Studies on neutrino Earth radiography

Neutrino Earth radiography seems to provide an alternative tool to study the very deep geological structures. Even if the level of precision of such measurements might not be very high, nevertheless the information which can be obtained are absolutely independent and complementary to the more conventional seismic studies.

The Earth’s tomography with ultra-high energy cosmic neutrinos seems to provide a viable independent determination of the Earth’s internal structure (Jain et al., 1999; Reynoso and Sampayo, 2004). Standard methods to measure the density of the Earth are based on seismic wave propagation that have substantial intrinsic uncertainties (Jain et al., 1999).

In this framework, atmospheric neutrinos in the energy range of the order of few TeV provide a unique opportunity to probe the very interior of our planet due to their interaction length which does not exceed too much the Earth radius. In particular, at this energy, neutrinos are copious enough to cross the Earth and interact during their travel transforming in their corresponding charged lepton via Charged-Current Interaction. The detectable events can be classified in two categories: the track events where the charged lepton is produced outside the fiducial volume and is able to emerge from the surface and be detected by the NT, and the contained events, where neutrino converts inside the NT. For seek of brevity we will focus our analysis on track events only.

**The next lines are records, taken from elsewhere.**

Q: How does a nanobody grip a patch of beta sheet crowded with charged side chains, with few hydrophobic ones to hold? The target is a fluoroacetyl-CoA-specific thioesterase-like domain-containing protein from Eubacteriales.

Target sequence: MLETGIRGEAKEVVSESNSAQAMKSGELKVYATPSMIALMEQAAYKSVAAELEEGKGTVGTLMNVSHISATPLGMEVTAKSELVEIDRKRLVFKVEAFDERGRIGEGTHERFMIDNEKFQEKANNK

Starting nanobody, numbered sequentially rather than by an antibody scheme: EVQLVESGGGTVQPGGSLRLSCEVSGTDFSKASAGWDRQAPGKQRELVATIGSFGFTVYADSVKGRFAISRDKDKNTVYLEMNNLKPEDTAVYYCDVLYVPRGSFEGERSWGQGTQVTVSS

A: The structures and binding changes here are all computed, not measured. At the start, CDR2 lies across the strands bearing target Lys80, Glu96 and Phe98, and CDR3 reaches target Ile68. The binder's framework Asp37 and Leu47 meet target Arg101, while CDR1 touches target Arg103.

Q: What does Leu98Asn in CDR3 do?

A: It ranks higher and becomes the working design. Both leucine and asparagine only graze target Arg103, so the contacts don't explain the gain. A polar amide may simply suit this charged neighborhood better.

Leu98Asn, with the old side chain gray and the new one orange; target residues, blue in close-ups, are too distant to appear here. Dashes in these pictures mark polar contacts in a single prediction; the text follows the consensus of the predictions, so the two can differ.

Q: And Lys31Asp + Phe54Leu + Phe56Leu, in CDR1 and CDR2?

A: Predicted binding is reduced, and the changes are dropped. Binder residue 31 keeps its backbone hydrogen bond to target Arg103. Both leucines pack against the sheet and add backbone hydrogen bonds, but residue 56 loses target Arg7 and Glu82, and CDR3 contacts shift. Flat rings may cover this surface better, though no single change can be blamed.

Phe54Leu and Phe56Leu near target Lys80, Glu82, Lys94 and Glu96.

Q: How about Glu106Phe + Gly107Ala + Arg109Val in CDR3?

At the moment the experimental community is undertaking a relevant effort to construct giant Neutrino Telescopes (NT’s). After the first generation of telescopes which has proved the feasibility of the Cerenkov detection technique under deep water (Balkanov et al., 1999) and ice (Ahrens et al., 2002) by detecting atmospheric neutrinos, we are likely approaching the first detections at the IceCube (Ahrens et al., 2004) telescope, being completed at the South Pole, and possibly at the smaller ANTARES (Spurio, 2006) telescope under construction in the Mediterranean. Moreover, ANTARES as well as NESTOR (Aggouras et al., 2006) and NEMO (Migneco et al., 2008) are involved in R&D projects aimed at the construction of a km³ NT in the deep water of the Mediterranean sea, coordinated in the European network KM3NeT (Katz, 2006). In this very exciting scientific framework it has been proposed the idea to use neutrinos, which are elusive particles, to probe the very internal part of the Earth.

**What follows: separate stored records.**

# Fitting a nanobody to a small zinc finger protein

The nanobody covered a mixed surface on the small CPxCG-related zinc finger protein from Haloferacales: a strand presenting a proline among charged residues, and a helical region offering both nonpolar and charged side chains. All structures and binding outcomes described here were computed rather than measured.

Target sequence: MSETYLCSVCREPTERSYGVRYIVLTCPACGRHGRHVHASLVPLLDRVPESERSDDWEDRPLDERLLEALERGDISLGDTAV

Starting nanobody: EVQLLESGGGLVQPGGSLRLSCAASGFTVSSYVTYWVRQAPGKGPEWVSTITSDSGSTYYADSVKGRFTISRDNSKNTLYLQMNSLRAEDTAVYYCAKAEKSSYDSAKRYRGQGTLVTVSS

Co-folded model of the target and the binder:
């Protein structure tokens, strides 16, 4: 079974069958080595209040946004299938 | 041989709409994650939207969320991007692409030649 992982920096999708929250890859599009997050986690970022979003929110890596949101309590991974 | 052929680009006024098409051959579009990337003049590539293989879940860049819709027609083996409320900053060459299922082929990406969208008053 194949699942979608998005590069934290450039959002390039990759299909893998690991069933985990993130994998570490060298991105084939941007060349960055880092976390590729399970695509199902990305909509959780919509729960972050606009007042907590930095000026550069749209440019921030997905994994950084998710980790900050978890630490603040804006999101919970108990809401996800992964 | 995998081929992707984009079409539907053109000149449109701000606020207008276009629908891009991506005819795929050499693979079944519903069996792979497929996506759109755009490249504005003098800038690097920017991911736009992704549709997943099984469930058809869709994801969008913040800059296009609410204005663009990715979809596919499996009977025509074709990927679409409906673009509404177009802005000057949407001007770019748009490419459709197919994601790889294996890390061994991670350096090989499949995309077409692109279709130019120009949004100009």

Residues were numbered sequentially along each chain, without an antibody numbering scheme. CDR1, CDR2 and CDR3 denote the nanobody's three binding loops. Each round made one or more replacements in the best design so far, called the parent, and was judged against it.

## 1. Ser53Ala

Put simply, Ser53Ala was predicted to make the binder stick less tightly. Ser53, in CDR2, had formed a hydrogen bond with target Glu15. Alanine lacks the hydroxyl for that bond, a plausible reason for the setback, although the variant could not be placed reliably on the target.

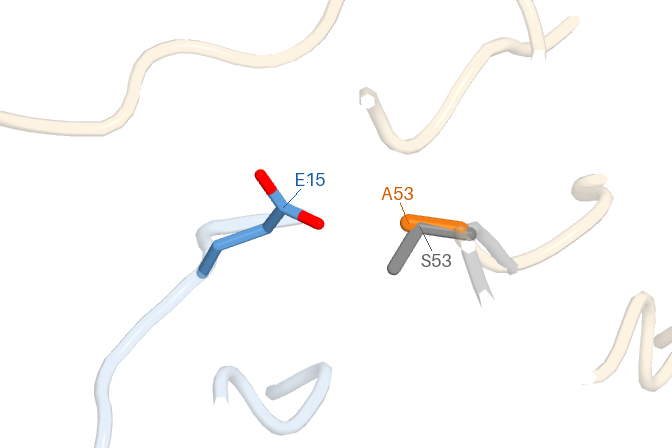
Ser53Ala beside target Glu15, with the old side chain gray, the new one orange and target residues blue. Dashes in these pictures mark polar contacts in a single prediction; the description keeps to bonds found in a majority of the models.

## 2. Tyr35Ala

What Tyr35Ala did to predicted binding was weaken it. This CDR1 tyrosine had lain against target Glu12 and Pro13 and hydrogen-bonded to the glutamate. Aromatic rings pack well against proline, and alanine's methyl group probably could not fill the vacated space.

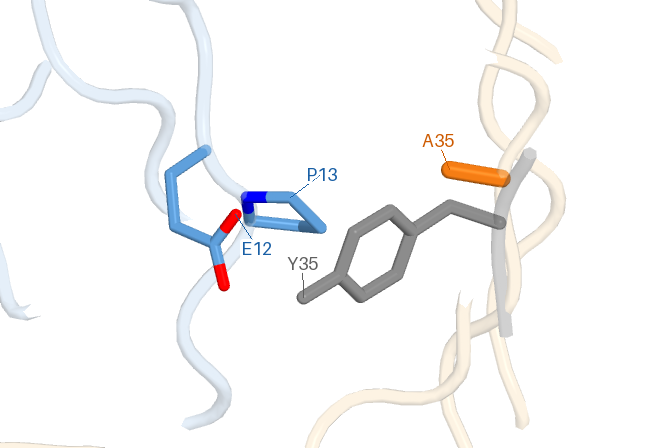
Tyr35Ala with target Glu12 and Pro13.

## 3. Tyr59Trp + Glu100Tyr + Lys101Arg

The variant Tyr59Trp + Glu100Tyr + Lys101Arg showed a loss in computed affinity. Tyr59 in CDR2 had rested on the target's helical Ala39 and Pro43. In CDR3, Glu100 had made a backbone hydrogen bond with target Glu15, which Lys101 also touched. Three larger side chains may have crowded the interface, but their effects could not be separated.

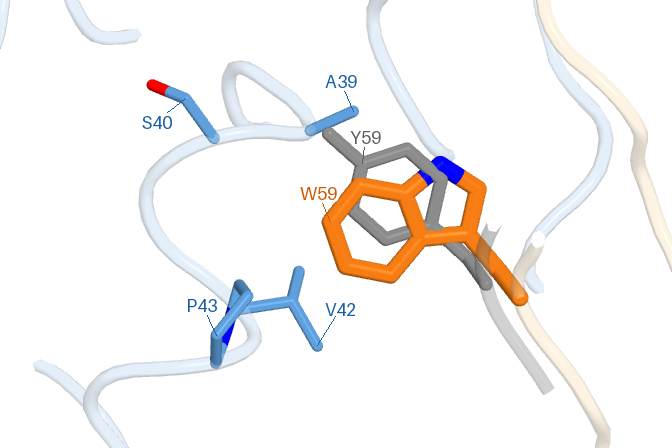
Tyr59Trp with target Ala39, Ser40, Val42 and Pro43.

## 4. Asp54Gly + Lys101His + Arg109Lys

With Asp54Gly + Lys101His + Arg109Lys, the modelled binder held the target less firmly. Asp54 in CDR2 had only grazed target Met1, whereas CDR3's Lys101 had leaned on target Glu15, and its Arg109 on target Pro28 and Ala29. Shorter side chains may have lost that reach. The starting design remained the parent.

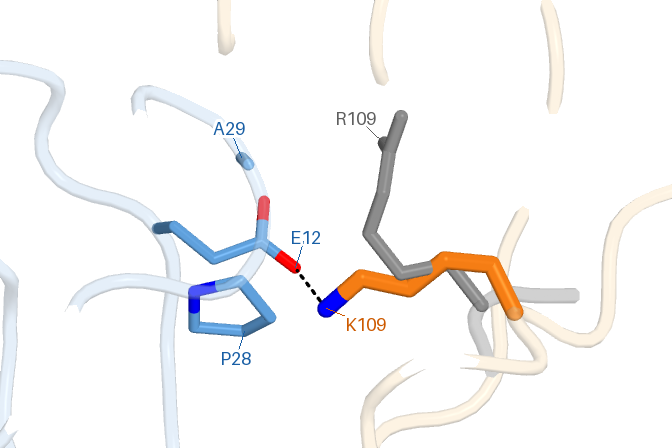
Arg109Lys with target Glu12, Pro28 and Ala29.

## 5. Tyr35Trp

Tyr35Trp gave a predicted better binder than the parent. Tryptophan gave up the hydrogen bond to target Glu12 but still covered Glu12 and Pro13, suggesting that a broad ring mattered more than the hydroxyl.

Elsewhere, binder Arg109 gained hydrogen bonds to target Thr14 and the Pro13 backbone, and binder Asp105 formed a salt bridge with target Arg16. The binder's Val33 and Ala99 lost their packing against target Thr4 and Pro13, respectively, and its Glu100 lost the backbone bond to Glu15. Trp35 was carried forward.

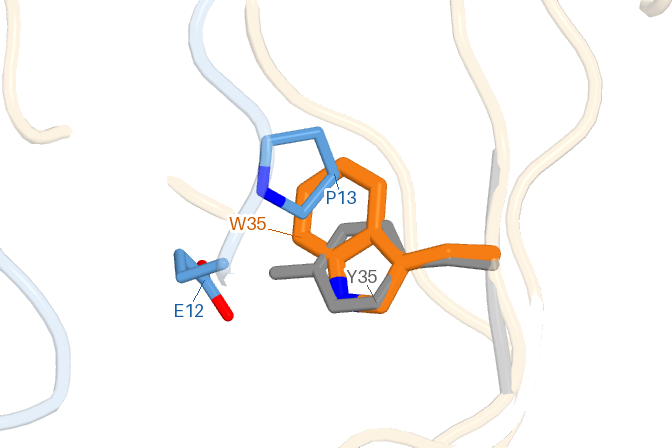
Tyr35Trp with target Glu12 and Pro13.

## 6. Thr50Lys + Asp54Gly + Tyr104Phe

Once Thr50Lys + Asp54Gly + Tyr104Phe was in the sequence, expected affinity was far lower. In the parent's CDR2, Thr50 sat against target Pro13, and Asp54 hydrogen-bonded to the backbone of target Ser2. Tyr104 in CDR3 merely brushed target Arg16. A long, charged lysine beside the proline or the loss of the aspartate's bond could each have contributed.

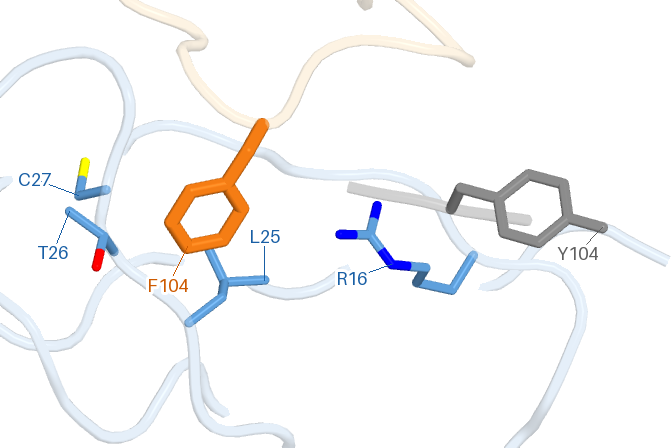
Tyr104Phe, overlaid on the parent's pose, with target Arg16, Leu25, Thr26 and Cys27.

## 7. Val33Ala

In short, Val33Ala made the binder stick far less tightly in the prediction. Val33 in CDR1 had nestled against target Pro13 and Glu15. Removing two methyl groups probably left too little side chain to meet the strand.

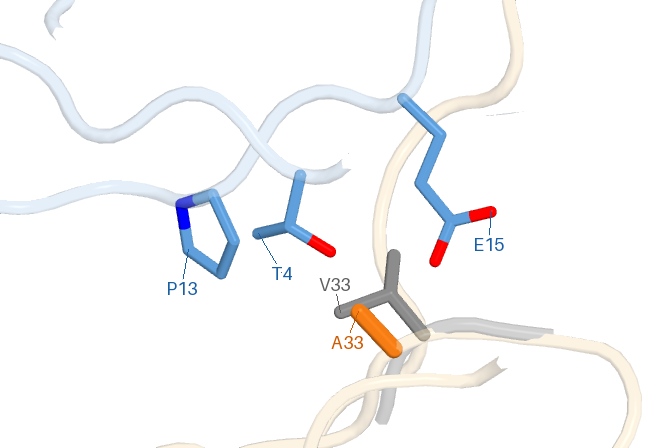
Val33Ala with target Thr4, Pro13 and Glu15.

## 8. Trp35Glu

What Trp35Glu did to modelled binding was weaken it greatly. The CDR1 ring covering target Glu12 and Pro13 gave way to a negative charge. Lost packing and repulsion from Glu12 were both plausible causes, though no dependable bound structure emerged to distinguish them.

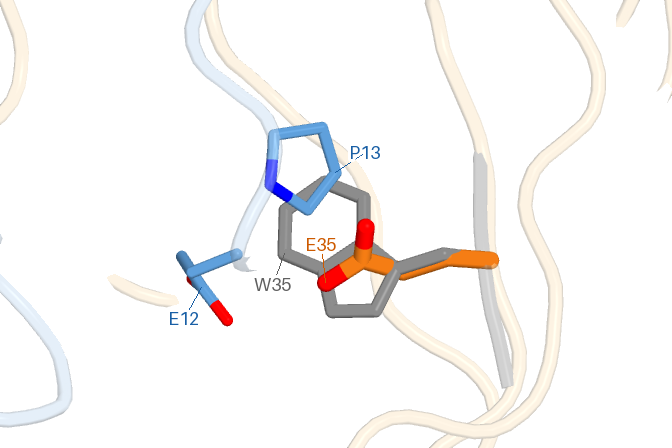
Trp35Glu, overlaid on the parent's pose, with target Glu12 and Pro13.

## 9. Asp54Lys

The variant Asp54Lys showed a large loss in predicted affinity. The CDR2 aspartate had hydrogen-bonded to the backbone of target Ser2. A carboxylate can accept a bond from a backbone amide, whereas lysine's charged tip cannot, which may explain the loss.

In this framework, the evidence for a sensitivity of the physics at a NT to the very deep geological structure is provided by the muons event rate expected at a NT as a function of the arrival direction. It shows a clear angular dependence that is affected by the radial matter density profile adopted, as it is reported in Fig. 1, taken from González-García et al. (2008). In this analysis it is shown the expected zenith angle distribution of atmospheric v _μ induced events in IceCube for different energy thresholds assuming Preliminary Reference Earth Model (PREM) (Dziewonski, 1971). In the following we will refer our calculation to a km³ NT placed at NEMO site, reported in Fig. 2.

Expected zenith angle distribution of atmospheric v _μ induced events in IceCube for different energy thresholds for PREM is reported (see González-Garcá et al., 2008 for details).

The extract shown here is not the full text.